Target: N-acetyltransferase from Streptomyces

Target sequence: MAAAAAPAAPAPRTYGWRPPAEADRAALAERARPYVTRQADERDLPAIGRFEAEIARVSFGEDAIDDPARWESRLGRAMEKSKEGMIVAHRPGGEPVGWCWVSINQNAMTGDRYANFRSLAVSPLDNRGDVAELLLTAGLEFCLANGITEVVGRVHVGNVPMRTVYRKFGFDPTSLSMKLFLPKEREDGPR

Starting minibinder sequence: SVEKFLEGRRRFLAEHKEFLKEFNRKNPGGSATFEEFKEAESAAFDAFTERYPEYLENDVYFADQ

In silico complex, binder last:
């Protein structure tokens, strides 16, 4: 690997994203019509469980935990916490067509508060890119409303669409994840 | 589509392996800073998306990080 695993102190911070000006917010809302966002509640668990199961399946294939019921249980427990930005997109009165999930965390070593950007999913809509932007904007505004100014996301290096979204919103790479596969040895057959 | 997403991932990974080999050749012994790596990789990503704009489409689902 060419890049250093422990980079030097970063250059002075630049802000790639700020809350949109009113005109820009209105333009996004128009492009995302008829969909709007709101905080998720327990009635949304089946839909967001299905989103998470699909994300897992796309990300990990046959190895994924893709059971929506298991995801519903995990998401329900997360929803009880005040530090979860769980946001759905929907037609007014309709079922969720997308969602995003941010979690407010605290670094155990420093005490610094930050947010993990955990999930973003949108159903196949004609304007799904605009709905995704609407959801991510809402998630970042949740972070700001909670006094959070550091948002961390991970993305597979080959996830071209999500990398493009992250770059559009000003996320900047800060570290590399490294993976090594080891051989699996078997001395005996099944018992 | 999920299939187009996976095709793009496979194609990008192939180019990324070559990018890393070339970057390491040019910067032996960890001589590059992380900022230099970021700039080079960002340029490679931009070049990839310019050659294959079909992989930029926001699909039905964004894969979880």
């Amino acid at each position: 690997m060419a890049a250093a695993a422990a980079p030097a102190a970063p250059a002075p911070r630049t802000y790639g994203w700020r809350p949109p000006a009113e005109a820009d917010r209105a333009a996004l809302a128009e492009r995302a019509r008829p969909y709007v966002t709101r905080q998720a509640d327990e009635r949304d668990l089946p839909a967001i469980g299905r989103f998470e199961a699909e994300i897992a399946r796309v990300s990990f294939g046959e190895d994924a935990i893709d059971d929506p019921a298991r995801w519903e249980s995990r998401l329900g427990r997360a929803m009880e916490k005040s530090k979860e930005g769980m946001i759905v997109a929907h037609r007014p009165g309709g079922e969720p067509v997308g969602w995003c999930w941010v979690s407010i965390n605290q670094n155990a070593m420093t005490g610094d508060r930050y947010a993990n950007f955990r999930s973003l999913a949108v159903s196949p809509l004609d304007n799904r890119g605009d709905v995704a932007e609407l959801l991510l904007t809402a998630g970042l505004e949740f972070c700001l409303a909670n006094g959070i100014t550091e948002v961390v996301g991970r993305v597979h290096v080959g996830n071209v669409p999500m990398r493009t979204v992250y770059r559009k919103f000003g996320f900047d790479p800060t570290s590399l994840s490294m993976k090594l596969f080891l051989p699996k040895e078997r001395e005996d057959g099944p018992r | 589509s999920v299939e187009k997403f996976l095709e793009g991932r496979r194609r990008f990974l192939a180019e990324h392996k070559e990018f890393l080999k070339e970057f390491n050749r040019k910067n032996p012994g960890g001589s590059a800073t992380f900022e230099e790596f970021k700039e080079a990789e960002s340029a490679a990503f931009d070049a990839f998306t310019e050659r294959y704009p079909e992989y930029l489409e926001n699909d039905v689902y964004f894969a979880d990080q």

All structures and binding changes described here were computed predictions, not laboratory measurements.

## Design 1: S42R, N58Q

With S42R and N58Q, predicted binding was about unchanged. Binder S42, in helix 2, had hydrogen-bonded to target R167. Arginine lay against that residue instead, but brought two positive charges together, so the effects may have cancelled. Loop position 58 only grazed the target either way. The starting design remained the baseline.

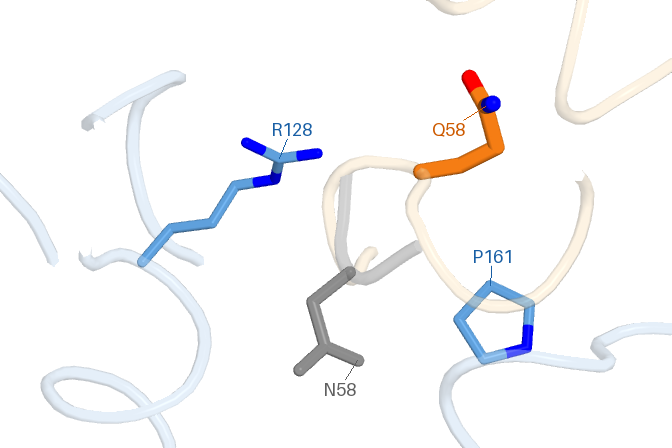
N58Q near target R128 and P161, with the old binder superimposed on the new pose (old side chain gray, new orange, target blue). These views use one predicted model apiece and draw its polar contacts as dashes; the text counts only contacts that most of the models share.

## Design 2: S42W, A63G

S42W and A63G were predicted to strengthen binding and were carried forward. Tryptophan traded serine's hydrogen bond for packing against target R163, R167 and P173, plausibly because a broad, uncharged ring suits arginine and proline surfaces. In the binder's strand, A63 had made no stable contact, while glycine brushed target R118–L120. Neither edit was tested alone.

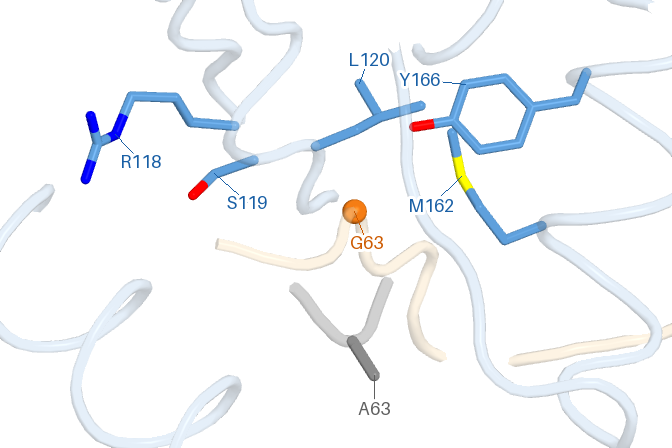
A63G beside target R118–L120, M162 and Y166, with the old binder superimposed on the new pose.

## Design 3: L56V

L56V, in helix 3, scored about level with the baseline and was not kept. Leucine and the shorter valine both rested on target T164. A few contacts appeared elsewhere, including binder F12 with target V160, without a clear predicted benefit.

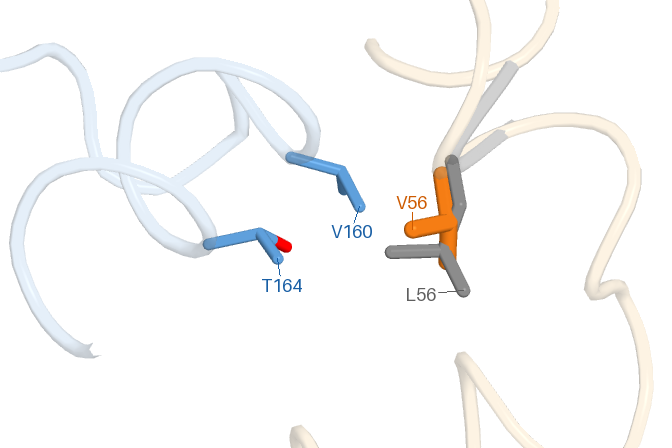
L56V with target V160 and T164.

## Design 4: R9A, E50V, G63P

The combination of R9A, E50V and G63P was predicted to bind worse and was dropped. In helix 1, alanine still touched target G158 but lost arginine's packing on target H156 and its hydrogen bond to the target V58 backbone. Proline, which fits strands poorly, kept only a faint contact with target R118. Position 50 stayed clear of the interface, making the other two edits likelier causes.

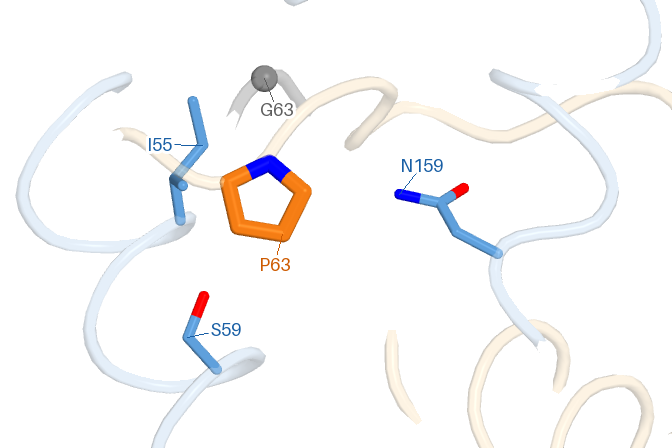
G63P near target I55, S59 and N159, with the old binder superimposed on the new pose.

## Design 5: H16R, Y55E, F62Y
+++++
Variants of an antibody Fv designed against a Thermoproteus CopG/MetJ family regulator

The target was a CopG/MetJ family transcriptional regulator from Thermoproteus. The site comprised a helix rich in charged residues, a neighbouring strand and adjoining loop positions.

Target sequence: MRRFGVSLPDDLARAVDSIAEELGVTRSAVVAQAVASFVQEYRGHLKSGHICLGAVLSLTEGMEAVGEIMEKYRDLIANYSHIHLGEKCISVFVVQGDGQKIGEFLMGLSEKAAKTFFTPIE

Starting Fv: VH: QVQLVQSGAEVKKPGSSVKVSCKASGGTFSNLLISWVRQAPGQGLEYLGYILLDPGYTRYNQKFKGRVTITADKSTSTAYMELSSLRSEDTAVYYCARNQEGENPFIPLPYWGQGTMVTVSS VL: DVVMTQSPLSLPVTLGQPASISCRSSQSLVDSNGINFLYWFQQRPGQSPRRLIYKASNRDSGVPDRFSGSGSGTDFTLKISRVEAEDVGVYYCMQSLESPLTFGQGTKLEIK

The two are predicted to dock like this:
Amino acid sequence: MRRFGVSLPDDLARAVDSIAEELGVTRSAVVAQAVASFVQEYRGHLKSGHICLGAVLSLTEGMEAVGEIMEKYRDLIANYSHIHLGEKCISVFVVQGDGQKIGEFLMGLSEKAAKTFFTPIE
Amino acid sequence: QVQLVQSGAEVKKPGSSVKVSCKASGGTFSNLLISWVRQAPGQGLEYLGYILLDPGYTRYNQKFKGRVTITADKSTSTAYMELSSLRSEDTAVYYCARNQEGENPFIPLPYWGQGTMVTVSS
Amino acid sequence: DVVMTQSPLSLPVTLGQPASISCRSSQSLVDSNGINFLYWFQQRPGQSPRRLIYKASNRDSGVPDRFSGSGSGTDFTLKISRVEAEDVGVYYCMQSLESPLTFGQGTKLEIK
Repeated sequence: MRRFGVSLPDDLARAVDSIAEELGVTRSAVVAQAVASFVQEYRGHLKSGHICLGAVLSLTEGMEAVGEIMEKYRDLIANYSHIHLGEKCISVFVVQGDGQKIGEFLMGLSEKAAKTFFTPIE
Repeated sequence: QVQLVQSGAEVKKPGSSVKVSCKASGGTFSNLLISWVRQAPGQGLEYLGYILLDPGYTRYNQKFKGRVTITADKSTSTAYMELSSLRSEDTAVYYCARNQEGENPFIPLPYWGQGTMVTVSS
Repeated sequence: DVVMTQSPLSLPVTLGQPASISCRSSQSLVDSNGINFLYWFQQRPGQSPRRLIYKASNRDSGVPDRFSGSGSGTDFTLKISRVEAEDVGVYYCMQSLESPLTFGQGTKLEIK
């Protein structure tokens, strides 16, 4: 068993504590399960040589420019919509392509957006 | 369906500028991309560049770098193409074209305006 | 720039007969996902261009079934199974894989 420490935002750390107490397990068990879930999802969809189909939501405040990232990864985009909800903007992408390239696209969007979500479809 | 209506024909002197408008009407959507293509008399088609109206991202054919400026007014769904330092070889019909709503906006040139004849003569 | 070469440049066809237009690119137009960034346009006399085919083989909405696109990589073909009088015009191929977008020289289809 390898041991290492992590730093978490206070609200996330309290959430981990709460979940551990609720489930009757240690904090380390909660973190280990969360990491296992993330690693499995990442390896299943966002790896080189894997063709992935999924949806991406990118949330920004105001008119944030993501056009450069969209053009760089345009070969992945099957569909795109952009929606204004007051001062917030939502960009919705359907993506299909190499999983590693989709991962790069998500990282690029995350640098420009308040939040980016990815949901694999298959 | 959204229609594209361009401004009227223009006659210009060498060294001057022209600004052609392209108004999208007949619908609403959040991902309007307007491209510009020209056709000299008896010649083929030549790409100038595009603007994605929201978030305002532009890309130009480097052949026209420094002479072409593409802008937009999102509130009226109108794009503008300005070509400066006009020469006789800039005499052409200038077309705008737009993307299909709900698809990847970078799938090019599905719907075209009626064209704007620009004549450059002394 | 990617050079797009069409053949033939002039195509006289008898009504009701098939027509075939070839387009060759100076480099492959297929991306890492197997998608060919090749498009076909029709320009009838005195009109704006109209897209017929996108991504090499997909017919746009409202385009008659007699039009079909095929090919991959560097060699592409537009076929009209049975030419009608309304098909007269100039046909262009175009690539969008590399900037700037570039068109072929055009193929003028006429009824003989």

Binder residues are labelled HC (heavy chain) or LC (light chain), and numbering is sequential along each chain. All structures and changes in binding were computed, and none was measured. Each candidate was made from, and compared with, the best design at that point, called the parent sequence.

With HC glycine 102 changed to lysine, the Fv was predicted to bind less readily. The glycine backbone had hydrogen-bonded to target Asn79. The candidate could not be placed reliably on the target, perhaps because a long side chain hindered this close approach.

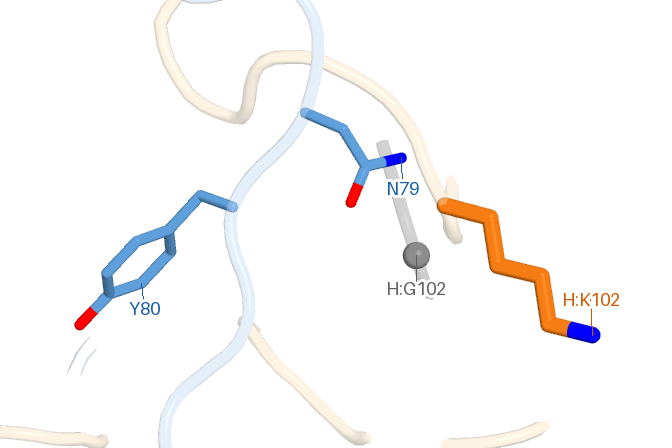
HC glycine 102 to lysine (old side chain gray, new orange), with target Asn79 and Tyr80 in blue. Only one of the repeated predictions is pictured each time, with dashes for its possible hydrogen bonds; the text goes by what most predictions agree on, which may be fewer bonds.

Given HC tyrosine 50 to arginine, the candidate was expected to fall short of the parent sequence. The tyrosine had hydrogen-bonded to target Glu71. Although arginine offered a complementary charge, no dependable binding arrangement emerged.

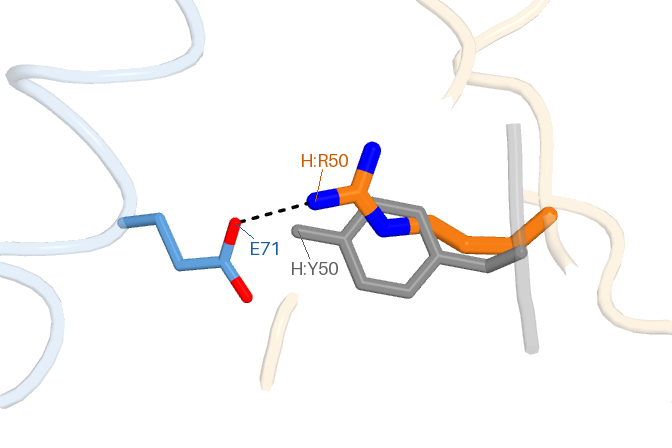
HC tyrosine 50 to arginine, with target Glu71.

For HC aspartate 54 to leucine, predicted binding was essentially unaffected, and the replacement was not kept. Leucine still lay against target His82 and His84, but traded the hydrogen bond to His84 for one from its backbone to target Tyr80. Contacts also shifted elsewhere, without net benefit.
+++++
## Exercise aim
Considering only the material above, set down every line from the one with "N58Q near target" to the one with "## Design 2: S42W, A63G", inclusive, exactly as written.

## Response below
N58Q near target R128 and P161, with the old binder superimposed on the new pose (old side chain gray, new orange, target blue). These views use one predicted model apiece and draw its polar contacts as dashes; the text counts only contacts that most of the models share.

## Design 2: S42W, A63G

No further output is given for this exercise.